### INSTRUCTIONS FOR THE TASK
Could you find each line of the data below that contains the word "ring" and copy those lines?

### EXTRACTED DATA
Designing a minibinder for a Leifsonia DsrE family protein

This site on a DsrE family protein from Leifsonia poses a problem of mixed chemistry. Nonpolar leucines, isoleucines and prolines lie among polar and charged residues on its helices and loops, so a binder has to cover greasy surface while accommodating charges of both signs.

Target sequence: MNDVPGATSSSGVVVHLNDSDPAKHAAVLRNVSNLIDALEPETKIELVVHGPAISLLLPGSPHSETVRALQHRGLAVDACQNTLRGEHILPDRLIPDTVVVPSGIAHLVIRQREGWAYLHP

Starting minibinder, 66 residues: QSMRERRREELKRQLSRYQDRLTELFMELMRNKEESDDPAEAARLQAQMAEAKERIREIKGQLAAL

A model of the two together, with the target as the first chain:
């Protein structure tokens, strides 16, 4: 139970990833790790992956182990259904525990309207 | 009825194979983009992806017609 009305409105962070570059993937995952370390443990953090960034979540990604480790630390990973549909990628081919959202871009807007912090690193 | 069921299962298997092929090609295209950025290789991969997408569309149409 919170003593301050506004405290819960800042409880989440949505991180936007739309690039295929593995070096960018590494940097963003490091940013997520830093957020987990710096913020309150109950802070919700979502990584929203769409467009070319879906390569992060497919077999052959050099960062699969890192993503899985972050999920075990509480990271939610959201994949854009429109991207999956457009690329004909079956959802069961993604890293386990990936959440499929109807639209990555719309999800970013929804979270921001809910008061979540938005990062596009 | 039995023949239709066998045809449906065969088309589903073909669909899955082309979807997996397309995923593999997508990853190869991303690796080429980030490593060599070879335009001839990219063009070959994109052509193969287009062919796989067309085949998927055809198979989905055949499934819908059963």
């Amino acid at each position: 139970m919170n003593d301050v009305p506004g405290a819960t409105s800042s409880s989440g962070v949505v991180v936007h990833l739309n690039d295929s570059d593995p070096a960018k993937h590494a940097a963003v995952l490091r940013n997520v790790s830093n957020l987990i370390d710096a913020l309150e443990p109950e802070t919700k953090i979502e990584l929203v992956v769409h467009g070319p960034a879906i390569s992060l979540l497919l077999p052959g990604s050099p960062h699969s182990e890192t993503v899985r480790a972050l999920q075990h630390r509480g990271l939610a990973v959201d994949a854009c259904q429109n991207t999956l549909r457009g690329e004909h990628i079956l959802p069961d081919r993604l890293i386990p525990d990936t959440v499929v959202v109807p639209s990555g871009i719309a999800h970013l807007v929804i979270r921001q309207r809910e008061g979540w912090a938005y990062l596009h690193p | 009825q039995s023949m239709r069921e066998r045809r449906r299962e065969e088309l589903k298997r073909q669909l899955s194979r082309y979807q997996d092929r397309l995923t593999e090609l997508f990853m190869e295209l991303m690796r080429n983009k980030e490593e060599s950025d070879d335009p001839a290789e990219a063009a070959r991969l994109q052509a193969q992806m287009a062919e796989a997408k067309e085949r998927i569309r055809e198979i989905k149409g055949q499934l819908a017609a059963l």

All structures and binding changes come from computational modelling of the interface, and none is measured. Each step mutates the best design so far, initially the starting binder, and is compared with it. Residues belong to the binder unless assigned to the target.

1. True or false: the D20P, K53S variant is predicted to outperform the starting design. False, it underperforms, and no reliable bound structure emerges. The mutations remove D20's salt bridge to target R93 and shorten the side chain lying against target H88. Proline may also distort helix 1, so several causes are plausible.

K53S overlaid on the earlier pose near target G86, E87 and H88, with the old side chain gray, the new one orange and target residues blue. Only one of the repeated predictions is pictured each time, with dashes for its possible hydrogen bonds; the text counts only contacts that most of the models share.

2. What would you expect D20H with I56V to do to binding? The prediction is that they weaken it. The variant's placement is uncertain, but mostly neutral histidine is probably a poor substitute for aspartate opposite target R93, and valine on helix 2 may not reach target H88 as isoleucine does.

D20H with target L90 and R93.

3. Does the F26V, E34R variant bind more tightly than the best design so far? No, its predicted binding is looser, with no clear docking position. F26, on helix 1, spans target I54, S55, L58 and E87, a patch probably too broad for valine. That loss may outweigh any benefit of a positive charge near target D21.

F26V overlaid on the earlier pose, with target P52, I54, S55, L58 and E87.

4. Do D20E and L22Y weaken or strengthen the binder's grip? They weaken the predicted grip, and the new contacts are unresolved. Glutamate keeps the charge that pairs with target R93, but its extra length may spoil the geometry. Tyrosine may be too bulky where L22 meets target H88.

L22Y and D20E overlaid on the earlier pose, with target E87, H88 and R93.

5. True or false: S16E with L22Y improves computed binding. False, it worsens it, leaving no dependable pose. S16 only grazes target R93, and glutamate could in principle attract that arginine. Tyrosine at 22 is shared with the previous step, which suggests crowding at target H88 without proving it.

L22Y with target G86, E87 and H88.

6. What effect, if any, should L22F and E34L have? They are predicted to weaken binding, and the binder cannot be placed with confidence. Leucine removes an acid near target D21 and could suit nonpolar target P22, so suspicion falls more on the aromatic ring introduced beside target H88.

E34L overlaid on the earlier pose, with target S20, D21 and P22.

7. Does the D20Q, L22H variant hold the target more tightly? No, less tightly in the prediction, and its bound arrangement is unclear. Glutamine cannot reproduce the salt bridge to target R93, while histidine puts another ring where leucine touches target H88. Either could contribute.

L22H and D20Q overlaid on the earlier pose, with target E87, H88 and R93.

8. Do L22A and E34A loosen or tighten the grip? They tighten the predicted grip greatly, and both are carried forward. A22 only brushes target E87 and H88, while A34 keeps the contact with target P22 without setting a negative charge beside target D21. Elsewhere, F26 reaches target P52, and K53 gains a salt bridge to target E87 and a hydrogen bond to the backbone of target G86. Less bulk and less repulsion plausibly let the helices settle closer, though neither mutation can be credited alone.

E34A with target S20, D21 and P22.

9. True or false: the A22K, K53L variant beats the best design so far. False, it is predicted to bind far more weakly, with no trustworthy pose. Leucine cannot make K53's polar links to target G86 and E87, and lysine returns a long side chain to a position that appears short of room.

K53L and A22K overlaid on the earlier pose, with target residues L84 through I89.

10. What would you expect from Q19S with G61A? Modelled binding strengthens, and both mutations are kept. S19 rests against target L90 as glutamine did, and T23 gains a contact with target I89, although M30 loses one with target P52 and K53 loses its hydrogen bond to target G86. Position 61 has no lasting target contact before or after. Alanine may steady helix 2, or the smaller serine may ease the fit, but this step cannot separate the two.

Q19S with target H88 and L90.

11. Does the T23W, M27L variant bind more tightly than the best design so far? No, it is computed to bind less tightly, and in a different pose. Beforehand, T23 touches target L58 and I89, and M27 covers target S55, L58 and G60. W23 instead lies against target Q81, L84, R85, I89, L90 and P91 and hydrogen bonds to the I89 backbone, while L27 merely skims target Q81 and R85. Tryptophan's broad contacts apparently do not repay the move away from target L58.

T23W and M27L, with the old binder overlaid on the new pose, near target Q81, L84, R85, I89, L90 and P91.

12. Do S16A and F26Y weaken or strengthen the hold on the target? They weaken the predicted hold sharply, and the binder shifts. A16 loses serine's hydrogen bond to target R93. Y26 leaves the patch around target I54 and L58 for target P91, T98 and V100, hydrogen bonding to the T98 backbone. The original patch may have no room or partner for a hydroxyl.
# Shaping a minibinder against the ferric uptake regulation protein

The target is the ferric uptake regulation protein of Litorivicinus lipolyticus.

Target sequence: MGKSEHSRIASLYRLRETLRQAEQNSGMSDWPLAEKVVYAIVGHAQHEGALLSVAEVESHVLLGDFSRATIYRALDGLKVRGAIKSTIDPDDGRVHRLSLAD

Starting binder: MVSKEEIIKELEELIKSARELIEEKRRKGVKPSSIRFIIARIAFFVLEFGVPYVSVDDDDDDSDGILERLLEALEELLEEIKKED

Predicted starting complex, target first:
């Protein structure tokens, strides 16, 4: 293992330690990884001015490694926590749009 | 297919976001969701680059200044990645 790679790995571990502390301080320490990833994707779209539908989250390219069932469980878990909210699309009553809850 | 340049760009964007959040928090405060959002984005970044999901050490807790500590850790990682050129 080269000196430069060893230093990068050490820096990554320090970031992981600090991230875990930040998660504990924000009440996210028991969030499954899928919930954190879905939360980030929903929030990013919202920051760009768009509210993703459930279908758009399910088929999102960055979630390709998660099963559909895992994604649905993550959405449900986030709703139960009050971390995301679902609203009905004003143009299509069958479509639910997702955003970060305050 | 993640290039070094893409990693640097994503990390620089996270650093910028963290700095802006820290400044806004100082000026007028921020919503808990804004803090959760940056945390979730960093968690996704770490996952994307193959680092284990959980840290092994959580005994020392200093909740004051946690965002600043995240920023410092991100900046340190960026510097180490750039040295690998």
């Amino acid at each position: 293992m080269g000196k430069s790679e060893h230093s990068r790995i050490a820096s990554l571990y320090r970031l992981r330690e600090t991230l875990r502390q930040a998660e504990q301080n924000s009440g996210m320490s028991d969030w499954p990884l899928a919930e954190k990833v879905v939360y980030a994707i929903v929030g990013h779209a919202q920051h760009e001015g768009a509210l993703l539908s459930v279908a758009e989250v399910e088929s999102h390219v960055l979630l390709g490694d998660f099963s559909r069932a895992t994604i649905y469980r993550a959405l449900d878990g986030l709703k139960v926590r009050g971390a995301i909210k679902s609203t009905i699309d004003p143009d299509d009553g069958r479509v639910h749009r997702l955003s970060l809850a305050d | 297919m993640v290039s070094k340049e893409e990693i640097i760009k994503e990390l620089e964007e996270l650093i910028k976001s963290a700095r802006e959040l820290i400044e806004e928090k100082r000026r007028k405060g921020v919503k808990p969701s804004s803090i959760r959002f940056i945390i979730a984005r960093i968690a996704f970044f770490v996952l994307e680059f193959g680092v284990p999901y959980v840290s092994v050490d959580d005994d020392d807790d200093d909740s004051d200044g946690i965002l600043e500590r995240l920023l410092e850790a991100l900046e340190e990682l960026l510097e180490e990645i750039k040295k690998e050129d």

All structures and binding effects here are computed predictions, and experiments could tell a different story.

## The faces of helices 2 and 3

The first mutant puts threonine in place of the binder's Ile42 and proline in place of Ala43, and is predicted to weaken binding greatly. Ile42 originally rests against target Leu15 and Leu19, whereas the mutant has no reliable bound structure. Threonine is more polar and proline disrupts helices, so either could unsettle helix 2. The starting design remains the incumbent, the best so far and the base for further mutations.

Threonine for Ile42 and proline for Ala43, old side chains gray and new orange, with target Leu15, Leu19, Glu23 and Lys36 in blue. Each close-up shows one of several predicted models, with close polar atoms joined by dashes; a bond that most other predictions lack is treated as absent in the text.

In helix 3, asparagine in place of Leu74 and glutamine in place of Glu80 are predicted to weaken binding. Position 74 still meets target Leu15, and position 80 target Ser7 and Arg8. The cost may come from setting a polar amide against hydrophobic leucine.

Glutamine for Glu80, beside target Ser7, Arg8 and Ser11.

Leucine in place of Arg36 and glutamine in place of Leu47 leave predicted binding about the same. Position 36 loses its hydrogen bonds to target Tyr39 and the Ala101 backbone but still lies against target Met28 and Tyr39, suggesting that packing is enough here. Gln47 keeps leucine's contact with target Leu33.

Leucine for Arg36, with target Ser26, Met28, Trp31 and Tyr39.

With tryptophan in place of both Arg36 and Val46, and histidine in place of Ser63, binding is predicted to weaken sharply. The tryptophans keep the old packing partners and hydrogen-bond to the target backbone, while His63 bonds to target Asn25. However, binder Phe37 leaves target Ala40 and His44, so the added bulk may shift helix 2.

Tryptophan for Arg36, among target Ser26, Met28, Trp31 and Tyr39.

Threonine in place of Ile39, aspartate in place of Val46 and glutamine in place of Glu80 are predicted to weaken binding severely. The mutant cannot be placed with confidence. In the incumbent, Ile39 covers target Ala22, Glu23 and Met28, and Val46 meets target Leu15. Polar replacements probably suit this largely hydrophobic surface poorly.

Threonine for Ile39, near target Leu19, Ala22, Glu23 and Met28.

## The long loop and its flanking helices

### EXERCISE SOLUTION
6. What effect, if any, should L22F and E34L have? They are predicted to weaken binding, and the binder cannot be placed with confidence. Leucine removes an acid near target D21 and could suit nonpolar target P22, so suspicion falls more on the aromatic ring introduced beside target H88.
7. Does the D20Q, L22H variant hold the target more tightly? No, less tightly in the prediction, and its bound arrangement is unclear. Glutamine cannot reproduce the salt bridge to target R93, while histidine puts another ring where leucine touches target H88. Either could contribute.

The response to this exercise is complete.